### Exercise inputs
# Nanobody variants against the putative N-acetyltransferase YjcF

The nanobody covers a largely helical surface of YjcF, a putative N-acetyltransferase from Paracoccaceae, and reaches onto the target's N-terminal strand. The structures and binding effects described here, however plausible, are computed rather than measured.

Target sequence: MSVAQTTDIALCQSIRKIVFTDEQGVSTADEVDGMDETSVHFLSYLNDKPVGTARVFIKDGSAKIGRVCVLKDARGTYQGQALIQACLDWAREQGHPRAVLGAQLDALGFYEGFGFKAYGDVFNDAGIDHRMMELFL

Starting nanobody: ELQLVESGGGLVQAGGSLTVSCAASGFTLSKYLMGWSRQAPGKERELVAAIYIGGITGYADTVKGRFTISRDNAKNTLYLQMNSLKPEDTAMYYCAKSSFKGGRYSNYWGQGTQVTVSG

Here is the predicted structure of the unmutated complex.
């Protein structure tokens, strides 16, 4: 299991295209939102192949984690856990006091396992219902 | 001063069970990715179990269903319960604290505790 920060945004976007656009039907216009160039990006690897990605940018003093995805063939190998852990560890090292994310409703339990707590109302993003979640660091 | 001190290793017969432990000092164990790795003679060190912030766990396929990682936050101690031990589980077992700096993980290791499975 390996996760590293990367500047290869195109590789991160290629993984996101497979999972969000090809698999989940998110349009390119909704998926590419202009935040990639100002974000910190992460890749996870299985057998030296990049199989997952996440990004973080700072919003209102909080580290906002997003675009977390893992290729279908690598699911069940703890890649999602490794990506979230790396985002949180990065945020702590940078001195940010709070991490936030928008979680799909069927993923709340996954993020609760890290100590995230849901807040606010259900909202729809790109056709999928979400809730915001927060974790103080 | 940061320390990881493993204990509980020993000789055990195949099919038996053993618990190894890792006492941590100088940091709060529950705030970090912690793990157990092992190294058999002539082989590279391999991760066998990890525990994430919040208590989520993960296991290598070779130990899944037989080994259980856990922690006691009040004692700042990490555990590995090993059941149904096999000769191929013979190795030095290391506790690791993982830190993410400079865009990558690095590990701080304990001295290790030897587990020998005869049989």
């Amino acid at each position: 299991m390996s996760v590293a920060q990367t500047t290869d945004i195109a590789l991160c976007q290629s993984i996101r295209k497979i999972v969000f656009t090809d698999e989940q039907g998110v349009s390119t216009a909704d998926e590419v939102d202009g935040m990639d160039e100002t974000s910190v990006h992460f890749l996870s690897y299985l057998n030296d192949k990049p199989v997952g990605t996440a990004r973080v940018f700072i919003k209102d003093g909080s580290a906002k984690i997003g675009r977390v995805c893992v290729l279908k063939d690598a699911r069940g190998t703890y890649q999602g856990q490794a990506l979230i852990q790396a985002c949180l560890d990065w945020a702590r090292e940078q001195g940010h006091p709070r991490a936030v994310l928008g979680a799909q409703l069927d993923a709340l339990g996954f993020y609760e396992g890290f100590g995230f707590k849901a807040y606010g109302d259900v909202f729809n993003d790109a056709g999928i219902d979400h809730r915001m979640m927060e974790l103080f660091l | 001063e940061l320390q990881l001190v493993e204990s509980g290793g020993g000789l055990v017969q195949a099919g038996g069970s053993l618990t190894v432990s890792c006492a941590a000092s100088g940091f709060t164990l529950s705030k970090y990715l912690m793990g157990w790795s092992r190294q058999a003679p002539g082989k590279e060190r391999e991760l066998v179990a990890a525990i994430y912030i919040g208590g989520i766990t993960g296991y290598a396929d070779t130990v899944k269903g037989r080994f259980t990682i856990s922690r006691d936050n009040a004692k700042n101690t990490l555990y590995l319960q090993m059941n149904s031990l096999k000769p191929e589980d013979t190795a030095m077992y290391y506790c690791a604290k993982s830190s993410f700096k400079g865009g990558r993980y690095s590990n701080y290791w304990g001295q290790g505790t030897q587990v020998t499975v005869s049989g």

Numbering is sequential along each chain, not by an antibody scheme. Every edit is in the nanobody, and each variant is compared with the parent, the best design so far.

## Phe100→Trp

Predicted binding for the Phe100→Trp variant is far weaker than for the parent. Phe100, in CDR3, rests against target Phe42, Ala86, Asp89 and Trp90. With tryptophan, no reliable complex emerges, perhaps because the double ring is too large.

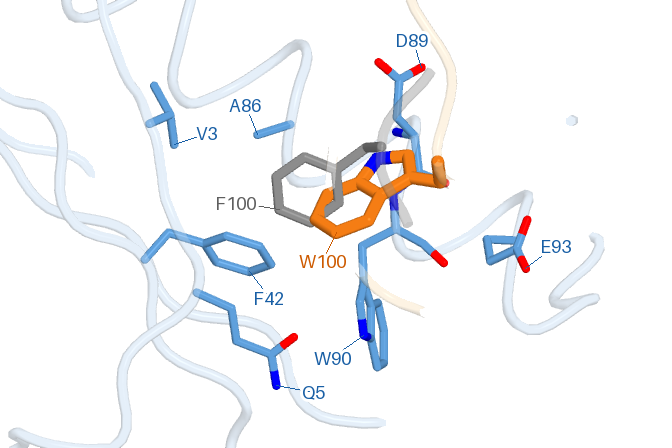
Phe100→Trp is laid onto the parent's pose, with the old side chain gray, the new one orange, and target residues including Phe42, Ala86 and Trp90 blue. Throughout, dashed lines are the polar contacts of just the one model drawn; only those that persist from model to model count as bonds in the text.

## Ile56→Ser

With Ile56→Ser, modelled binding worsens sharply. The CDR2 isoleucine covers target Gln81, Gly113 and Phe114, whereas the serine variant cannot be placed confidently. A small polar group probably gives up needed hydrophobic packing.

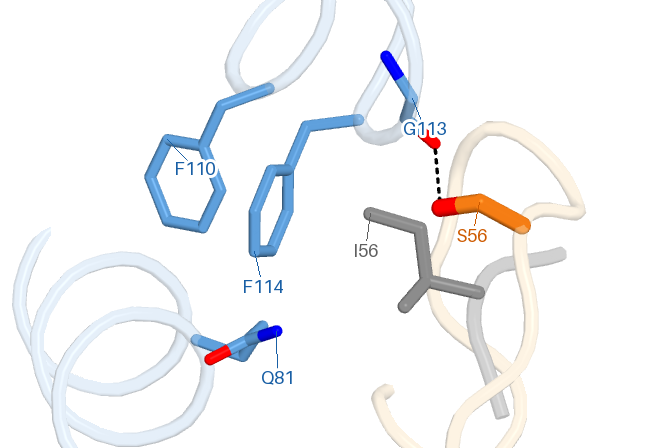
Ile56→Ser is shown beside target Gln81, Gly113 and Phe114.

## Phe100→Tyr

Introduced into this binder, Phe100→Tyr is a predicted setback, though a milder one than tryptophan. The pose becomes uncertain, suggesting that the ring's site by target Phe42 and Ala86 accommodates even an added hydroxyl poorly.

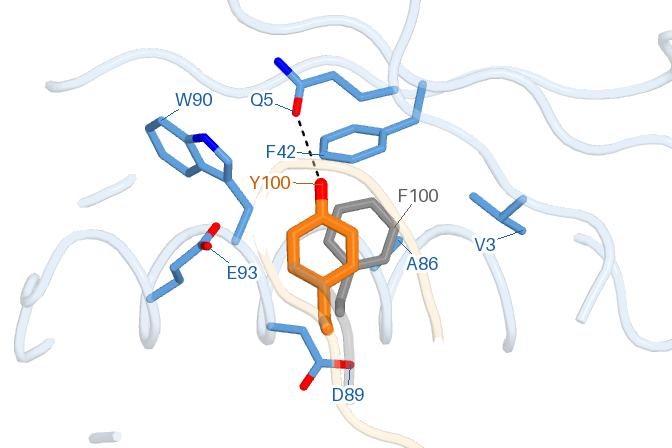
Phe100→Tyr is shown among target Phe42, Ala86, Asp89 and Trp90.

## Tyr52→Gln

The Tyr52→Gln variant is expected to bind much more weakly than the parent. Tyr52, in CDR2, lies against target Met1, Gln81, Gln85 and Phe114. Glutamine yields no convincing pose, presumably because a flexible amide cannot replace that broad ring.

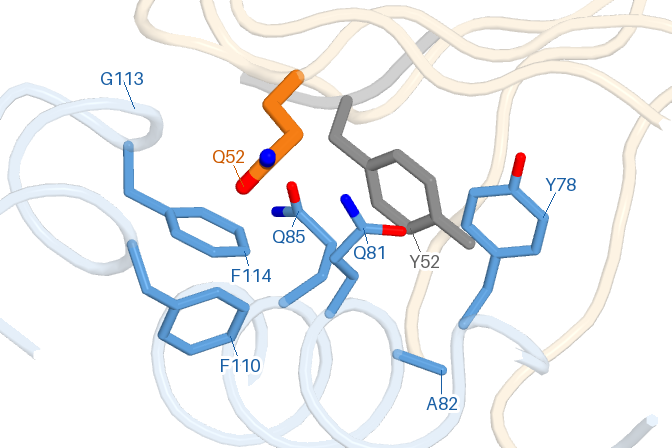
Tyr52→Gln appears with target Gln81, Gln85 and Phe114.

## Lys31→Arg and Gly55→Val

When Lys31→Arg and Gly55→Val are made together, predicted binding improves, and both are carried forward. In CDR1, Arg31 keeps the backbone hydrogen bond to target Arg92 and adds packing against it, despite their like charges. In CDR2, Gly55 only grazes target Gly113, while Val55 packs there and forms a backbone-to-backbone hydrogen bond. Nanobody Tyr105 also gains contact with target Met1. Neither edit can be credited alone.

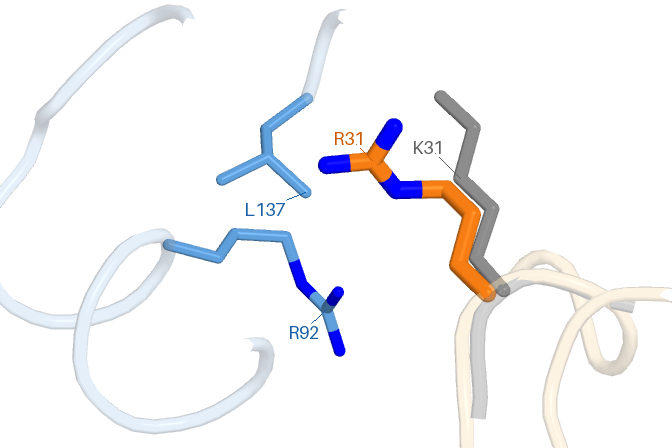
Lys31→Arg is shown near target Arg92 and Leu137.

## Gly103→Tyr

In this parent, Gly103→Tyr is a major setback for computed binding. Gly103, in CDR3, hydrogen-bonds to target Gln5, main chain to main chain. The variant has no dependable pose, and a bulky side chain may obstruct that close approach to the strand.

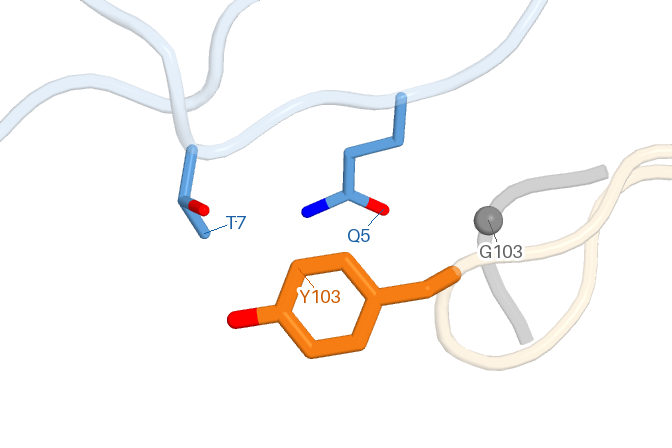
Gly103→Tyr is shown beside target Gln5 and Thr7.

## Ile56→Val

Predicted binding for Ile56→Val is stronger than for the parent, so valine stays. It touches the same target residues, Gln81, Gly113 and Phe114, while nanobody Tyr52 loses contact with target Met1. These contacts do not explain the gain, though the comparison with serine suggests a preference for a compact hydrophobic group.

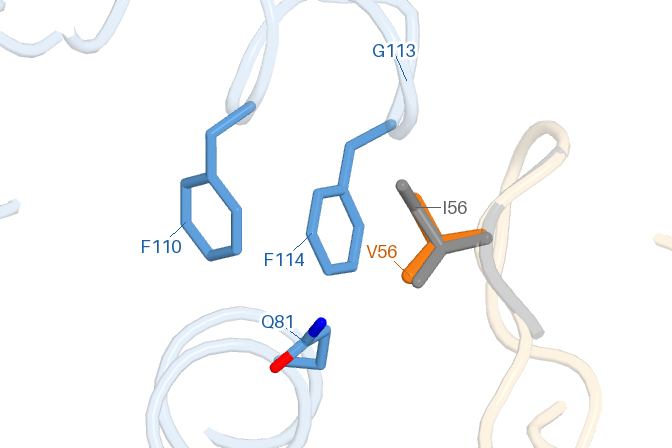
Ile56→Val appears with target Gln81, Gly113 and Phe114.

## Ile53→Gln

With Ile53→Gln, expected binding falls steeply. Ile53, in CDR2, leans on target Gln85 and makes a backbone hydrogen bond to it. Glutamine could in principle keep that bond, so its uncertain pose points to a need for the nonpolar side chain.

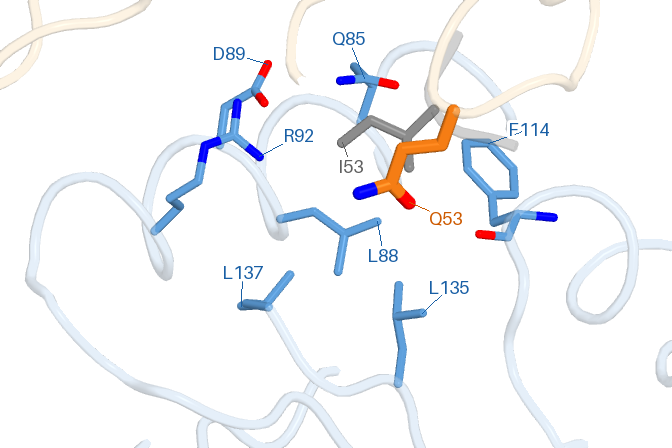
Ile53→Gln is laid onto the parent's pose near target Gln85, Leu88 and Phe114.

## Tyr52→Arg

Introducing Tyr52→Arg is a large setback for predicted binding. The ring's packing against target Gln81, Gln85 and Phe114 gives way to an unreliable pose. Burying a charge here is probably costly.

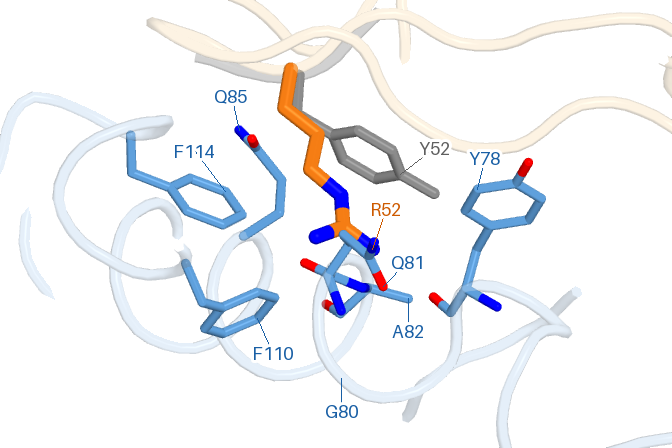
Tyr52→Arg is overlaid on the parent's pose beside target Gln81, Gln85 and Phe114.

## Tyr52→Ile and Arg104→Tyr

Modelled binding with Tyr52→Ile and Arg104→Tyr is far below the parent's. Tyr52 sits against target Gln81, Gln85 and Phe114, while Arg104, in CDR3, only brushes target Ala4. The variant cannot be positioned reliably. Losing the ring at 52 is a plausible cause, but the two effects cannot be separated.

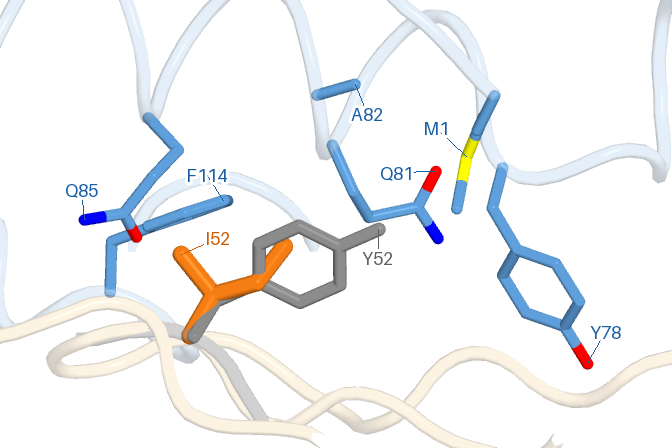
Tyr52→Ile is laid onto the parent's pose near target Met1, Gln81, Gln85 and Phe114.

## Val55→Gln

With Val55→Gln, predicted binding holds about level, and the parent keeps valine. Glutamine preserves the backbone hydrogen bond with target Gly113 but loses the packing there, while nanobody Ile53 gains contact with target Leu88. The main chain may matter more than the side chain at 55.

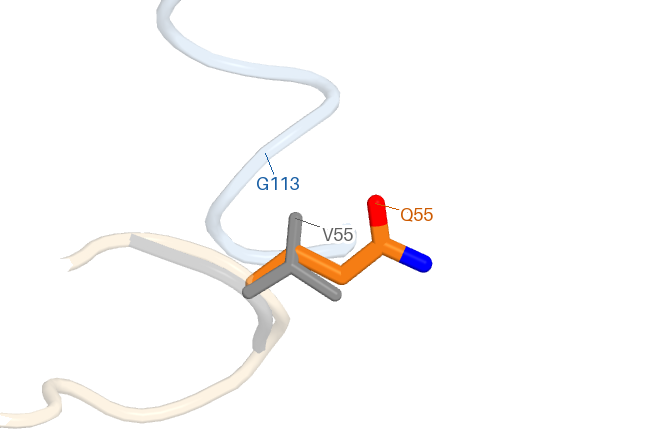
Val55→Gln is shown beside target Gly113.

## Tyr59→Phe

### Problem details
Reproduce exactly the lines above that run from the one with "Introducing Tyr52→Arg is" to the one with "## Val55→Gln", both included, leaving pictures out.

### Response below
Introducing Tyr52→Arg is a large setback for predicted binding. The ring's packing against target Gln81, Gln85 and Phe114 gives way to an unreliable pose. Burying a charge here is probably costly.

Tyr52→Arg is overlaid on the parent's pose beside target Gln81, Gln85 and Phe114.

## Tyr52→Ile and Arg104→Tyr

Modelled binding with Tyr52→Ile and Arg104→Tyr is far below the parent's. Tyr52 sits against target Gln81, Gln85 and Phe114, while Arg104, in CDR3, only brushes target Ala4. The variant cannot be positioned reliably. Losing the ring at 52 is a plausible cause, but the two effects cannot be separated.

Tyr52→Ile is laid onto the parent's pose near target Met1, Gln81, Gln85 and Phe114.

## Val55→Gln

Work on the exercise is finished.